Шпенглера могут обвинить в субъективизме и бесконечном умножении миров (сколько людей, столько и мировосприятий, а следовательно, и миров). Вопрос в том, с каких позиций будет раздаваться такая критика. Кантианцев (для которых время и пространство – «формы созерцания», заложенные в нас от природы) можно спросить, уверены ли они, что эти формы даны человеку раз и навсегда и не способны меняться. Ведь при таком изменении форм времени и пространства мы как раз, возможно, и получим искомые типы мировосприятия. Более же прямолинейных и почти поголовных в наши дни (независимо от атеизма или принадлежности к той или иной конфессии) материалистов можно сначала спросить, присуще ли, по их мнению, материи развитие. Вероятнее всего, последует положительный ответ: способных в наше время ради отрицания творения мира настаивать на его неизменности найдется не много. А поскольку время и пространство, по материалистическим представлениям, являются атрибутами материи, нелепо думать, что такое развитие (а значит, соответствующее изменение также и времени с пространством) приостановилось как раз тогда, когда на Земле появились люди[394].

Так, можно предположить, что в прежние времена структура земных сил была иной, что и объясняет как загадку возникновения многих сооружений (например, одна из двух балок притолоки в т. н. гробнице Атрея близ развалин Микен весит более 120 т – примеры можно было бы множить до бесконечности), так и их функциональность. Зачем было возводить т. н. «циклопическую кладку», если противник заведомо ничего не сможет поделать с камнями, весящими в десятки раз меньше? Вывод один: эти камни тогда было гораздо легче ставить на место, а значит, легче и разбирать. Но, получается, и пространство тогда было иным: известно ведь, что гравитационные массы заставляют пространство искривляться, но, возможно, как предполагает наука, связь гравитации с пространством еще более фундаментальная[395].

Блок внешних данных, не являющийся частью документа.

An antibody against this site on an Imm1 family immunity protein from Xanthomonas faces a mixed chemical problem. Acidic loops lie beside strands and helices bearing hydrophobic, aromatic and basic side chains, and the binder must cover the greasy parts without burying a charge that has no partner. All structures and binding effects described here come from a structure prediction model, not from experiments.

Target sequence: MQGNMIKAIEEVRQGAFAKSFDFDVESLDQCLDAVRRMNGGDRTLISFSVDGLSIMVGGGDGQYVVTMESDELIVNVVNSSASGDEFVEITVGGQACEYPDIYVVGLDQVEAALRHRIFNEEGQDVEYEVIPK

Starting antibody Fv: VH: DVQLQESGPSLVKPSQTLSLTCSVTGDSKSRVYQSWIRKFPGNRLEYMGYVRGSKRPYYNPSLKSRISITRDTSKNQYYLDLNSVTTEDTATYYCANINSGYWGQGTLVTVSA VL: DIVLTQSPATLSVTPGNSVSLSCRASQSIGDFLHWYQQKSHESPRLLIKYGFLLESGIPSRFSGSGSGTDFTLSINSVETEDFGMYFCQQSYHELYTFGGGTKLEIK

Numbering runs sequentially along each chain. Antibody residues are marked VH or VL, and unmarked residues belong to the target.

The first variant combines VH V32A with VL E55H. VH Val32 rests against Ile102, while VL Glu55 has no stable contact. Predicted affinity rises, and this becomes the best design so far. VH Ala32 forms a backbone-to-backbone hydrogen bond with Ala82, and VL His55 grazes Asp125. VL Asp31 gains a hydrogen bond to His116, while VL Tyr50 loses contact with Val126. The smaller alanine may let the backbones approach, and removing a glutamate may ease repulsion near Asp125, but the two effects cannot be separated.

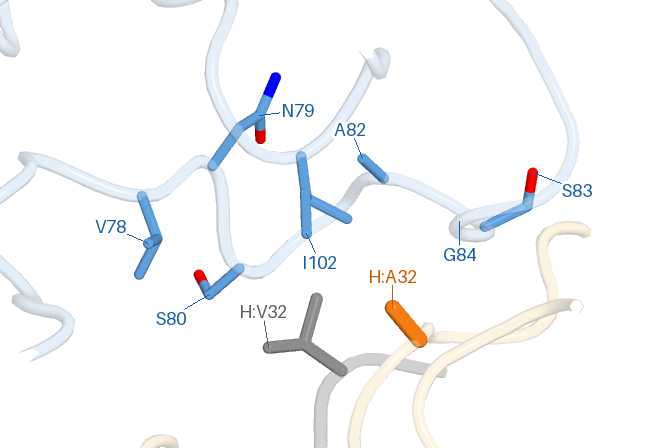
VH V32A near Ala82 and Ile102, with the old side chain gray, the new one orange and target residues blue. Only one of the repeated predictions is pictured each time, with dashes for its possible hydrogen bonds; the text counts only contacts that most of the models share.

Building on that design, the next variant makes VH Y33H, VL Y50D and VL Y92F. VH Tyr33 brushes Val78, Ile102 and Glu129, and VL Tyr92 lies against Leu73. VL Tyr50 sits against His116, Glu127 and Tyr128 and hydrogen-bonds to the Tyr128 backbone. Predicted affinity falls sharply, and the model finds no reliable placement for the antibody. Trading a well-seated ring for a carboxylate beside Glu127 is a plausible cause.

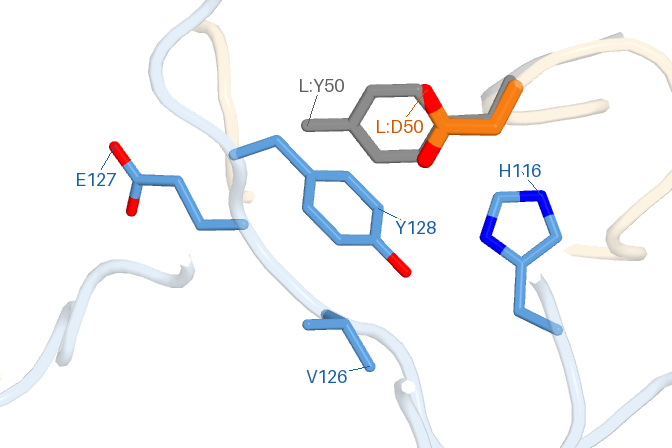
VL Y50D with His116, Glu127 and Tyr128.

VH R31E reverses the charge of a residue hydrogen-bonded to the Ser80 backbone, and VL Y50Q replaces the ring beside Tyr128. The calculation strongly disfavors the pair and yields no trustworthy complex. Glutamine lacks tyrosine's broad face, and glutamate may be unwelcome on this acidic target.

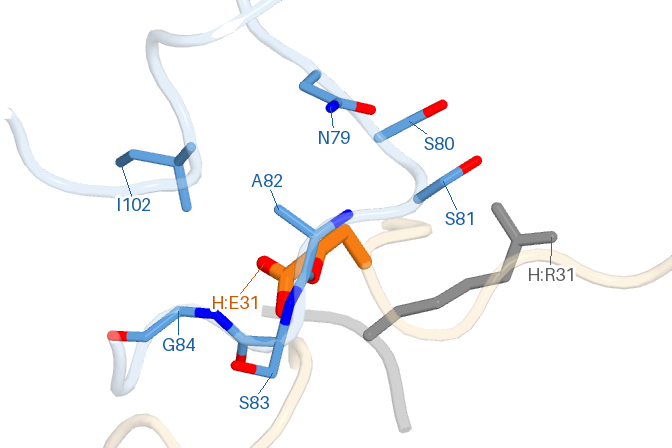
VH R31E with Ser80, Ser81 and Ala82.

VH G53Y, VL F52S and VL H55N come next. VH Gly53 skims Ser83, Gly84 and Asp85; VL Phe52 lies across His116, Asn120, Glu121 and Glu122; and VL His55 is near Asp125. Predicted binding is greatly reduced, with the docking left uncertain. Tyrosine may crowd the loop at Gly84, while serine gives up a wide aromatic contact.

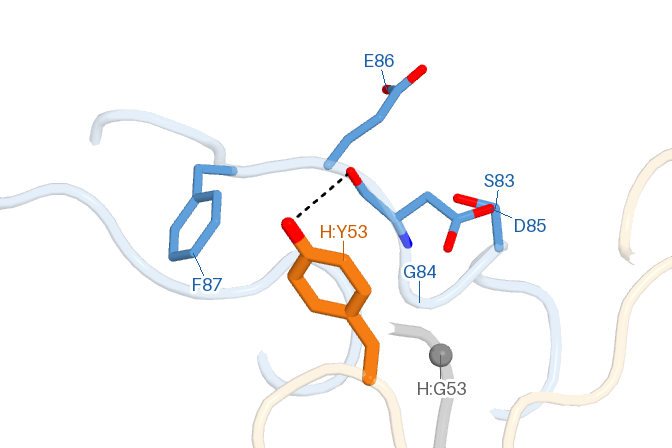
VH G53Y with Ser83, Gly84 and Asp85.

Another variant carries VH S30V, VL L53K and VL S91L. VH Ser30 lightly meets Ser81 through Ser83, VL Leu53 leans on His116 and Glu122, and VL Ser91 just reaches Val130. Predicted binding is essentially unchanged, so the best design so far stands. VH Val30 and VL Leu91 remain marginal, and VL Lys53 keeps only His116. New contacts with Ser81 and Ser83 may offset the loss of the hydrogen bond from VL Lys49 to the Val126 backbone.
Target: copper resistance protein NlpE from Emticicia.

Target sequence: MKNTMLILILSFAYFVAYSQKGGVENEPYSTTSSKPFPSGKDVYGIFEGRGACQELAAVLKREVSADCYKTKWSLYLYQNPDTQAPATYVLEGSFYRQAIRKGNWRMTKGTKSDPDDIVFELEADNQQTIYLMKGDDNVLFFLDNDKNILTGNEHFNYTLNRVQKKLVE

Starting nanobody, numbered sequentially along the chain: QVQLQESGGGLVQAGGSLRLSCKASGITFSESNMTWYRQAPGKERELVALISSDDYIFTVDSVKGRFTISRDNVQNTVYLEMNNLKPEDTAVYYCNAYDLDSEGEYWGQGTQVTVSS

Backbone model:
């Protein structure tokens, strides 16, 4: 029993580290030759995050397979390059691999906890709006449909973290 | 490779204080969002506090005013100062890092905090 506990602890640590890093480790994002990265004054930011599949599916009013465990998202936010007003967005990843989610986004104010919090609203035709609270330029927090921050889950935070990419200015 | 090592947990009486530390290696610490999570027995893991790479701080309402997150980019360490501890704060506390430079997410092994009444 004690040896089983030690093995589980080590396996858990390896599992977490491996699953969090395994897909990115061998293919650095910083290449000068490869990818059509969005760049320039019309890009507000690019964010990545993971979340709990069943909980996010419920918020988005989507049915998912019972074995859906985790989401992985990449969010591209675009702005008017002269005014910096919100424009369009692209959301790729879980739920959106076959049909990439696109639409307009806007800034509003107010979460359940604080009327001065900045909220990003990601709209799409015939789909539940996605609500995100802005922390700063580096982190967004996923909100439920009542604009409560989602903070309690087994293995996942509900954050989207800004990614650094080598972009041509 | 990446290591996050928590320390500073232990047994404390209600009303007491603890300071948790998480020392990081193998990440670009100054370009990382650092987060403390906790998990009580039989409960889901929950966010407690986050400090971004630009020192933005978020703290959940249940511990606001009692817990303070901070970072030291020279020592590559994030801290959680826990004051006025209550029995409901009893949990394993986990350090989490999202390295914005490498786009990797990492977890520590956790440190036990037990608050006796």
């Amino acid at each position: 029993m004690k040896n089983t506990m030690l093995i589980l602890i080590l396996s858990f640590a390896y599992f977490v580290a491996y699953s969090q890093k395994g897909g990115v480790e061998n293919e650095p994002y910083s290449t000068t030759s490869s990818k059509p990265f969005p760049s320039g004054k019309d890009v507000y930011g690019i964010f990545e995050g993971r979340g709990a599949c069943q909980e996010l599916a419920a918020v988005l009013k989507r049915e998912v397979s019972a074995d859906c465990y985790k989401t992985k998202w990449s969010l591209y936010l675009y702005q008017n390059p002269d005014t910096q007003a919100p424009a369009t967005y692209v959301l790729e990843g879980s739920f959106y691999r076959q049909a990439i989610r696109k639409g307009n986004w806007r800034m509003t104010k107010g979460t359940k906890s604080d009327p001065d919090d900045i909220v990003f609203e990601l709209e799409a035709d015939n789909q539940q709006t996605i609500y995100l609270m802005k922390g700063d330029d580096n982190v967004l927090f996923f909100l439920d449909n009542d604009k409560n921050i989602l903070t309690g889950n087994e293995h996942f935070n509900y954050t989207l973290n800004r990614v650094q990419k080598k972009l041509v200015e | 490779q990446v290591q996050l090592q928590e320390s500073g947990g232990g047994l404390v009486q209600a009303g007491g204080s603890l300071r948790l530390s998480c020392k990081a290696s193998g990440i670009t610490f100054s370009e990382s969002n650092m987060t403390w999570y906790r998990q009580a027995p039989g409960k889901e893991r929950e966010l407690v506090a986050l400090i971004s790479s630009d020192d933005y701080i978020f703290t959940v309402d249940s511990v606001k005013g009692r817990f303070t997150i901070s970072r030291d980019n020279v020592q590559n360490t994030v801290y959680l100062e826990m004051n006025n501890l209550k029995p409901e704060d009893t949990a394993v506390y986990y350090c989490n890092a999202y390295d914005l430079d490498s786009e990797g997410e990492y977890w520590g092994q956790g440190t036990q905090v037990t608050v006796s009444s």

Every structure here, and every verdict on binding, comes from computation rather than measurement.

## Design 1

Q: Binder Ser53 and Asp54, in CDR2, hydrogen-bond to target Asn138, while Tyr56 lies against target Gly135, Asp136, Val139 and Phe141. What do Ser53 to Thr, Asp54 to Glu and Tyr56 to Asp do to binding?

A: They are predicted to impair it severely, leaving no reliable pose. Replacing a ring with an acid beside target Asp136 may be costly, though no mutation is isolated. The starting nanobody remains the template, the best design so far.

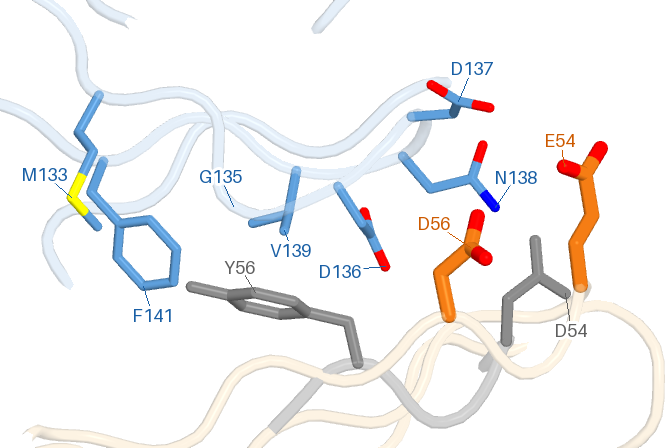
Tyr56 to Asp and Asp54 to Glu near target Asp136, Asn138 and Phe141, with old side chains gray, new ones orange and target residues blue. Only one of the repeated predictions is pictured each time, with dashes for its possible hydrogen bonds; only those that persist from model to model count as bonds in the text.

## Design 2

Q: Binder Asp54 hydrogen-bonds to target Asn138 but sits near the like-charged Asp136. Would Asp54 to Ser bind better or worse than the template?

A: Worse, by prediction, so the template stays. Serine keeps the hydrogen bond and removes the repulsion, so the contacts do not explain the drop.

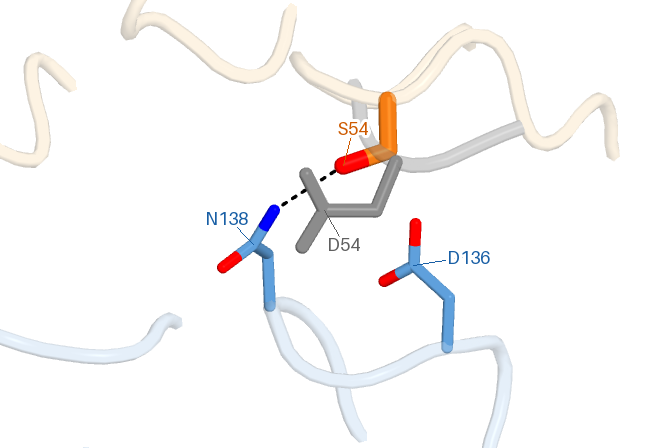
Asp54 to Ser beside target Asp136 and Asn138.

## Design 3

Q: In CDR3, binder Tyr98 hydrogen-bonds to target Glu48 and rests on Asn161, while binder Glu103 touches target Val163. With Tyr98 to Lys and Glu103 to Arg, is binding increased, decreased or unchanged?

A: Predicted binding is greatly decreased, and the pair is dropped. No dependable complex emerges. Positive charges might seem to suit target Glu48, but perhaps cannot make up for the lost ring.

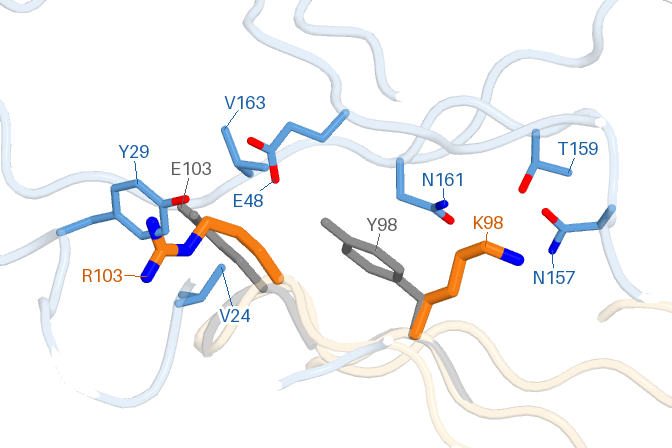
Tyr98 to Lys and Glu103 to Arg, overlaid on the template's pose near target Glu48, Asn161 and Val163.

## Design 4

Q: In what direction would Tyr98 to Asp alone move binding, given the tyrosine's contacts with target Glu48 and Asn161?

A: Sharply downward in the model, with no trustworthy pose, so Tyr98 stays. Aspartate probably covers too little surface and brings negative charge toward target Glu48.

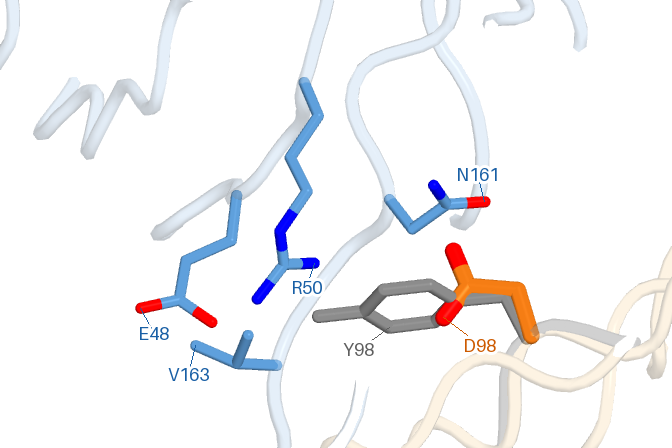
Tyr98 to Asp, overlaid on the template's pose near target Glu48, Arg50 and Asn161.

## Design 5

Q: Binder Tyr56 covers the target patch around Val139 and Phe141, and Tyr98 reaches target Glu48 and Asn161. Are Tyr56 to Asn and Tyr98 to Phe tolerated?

Менялся и сам человек. Например, в Древнем Египте люди еще не видели

солнца. Отсюда эта поразительная, упоминаемая Шпенглером (введение, § 4, в конце) надпись на пирамиде: «Аменемхет наблюдает красоту Солнца». Что удивительного в наблюдении Солнца, чтобы специально упоминать об этом? Как раз способность видеть солнце и выделяла фараона из прочих людей. Между прочим, в связи с упомянутыми в предыдущем абзаце «циклопическими кладками» неплохо было бы разобраться и с великанами, которых когда-то было немало на Земле: ведь они вполне могли помочь в их возведении (так, рассказывают о возведении Аполлоном и Посейдоном стен Трои). Впрочем, великаны, скорее всего, людьми в полном смысле слова не были, но вот уж человекообразными их точно назвать можно.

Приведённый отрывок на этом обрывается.